(Raw data)

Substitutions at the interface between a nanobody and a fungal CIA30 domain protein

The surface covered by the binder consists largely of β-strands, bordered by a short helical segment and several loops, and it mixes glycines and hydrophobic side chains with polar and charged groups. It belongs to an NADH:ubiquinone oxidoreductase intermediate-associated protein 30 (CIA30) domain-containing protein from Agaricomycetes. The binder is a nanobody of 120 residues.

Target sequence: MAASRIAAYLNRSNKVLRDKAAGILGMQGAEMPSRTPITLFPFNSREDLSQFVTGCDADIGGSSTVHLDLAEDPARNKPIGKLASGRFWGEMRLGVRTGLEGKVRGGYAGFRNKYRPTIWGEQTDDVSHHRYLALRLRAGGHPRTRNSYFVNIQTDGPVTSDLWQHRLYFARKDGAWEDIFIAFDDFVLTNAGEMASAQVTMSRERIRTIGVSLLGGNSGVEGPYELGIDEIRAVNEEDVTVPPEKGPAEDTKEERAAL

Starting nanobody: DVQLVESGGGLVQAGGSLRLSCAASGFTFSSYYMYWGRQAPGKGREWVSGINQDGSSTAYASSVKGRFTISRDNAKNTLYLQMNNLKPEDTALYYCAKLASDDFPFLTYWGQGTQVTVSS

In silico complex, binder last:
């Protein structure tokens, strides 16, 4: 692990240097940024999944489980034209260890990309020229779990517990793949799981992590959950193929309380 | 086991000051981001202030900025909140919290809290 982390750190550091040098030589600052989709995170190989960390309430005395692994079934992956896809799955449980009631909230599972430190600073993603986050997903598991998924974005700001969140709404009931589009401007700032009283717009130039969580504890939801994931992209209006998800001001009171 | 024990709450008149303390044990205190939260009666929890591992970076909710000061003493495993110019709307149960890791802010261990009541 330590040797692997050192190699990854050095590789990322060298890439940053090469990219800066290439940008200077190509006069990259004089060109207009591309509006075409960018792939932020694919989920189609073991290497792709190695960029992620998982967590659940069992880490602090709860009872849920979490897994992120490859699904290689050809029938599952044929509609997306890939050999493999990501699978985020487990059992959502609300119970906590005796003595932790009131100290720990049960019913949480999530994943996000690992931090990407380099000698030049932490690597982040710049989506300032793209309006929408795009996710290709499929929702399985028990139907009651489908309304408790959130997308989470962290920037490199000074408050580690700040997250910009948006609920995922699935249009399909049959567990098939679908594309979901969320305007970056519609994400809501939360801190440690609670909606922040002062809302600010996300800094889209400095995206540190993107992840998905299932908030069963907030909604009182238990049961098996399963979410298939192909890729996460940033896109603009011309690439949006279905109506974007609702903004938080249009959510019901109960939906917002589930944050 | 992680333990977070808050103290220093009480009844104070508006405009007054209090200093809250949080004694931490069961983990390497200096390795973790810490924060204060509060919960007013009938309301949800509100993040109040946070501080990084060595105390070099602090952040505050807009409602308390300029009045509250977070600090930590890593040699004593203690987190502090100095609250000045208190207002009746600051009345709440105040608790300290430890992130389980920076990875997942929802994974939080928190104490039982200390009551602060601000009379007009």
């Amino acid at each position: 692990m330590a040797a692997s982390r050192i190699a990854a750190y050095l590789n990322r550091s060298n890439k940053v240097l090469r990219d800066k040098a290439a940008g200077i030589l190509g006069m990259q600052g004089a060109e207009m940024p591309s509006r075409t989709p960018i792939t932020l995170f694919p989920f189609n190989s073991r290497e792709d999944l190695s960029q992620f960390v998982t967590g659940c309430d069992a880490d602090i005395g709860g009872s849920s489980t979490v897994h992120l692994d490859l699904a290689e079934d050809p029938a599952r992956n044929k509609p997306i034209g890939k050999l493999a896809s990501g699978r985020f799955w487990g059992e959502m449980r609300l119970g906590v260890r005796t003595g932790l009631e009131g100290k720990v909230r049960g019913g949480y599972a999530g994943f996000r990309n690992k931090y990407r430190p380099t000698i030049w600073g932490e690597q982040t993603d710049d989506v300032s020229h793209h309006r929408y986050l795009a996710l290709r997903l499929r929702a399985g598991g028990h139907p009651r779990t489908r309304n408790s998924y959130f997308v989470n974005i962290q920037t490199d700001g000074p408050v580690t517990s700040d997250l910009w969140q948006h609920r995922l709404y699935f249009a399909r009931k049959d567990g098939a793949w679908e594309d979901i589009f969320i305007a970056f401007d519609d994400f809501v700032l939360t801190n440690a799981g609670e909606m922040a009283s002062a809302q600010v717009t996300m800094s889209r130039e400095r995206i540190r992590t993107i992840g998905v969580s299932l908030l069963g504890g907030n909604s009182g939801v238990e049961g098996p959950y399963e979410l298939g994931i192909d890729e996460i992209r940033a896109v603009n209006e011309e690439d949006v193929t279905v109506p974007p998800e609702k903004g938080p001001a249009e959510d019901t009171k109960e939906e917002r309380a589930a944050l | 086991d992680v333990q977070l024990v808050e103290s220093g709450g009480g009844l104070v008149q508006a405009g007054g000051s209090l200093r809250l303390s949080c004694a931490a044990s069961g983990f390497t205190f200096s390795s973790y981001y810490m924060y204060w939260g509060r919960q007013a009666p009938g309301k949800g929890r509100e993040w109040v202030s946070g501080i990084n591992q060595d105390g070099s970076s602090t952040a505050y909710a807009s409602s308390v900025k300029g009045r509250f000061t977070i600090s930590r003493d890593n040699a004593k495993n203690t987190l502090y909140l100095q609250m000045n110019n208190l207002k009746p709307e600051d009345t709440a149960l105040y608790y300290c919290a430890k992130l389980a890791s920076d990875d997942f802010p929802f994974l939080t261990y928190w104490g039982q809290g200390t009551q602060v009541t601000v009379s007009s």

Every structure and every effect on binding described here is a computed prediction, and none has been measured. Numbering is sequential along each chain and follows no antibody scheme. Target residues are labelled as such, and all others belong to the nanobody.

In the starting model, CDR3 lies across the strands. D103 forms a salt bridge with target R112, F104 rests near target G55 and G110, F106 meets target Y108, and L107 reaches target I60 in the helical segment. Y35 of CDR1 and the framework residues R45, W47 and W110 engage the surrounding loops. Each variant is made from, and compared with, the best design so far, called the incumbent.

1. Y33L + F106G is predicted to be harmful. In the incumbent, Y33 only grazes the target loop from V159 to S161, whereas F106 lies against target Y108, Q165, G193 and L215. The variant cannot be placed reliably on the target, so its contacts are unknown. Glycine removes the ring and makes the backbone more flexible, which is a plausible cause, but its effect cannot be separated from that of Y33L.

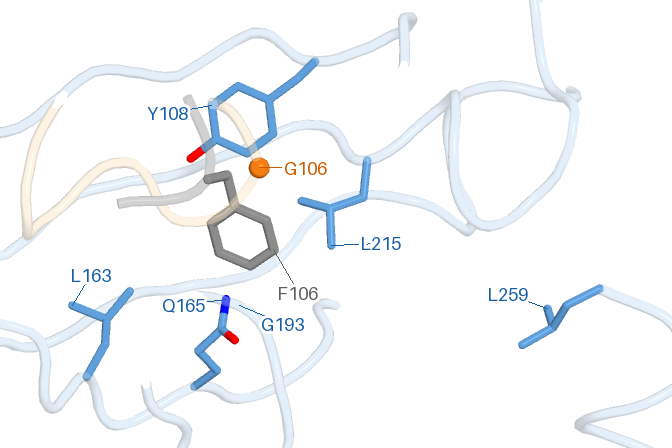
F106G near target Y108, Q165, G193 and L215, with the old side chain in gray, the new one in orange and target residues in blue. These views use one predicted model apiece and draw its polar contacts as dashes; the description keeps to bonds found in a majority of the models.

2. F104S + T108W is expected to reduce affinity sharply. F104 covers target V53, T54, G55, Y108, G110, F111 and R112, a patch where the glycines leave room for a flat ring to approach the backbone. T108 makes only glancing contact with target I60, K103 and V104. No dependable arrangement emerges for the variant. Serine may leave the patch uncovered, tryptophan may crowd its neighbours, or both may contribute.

(End Raw data)

What to produce: Exactly the lines from the start of the entries through the one bearing "In silico complex, binder" are to be output, with both ends included.

Exercise response:
Substitutions at the interface between a nanobody and a fungal CIA30 domain protein

The surface covered by the binder consists largely of β-strands, bordered by a short helical segment and several loops, and it mixes glycines and hydrophobic side chains with polar and charged groups. It belongs to an NADH:ubiquinone oxidoreductase intermediate-associated protein 30 (CIA30) domain-containing protein from Agaricomycetes. The binder is a nanobody of 120 residues.

Target sequence: MAASRIAAYLNRSNKVLRDKAAGILGMQGAEMPSRTPITLFPFNSREDLSQFVTGCDADIGGSSTVHLDLAEDPARNKPIGKLASGRFWGEMRLGVRTGLEGKVRGGYAGFRNKYRPTIWGEQTDDVSHHRYLALRLRAGGHPRTRNSYFVNIQTDGPVTSDLWQHRLYFARKDGAWEDIFIAFDDFVLTNAGEMASAQVTMSRERIRTIGVSLLGGNSGVEGPYELGIDEIRAVNEEDVTVPPEKGPAEDTKEERAAL

Starting nanobody: DVQLVESGGGLVQAGGSLRLSCAASGFTFSSYYMYWGRQAPGKGREWVSGINQDGSSTAYASSVKGRFTISRDNAKNTLYLQMNNLKPEDTALYYCAKLASDDFPFLTYWGQGTQVTVSS

In silico complex, binder last:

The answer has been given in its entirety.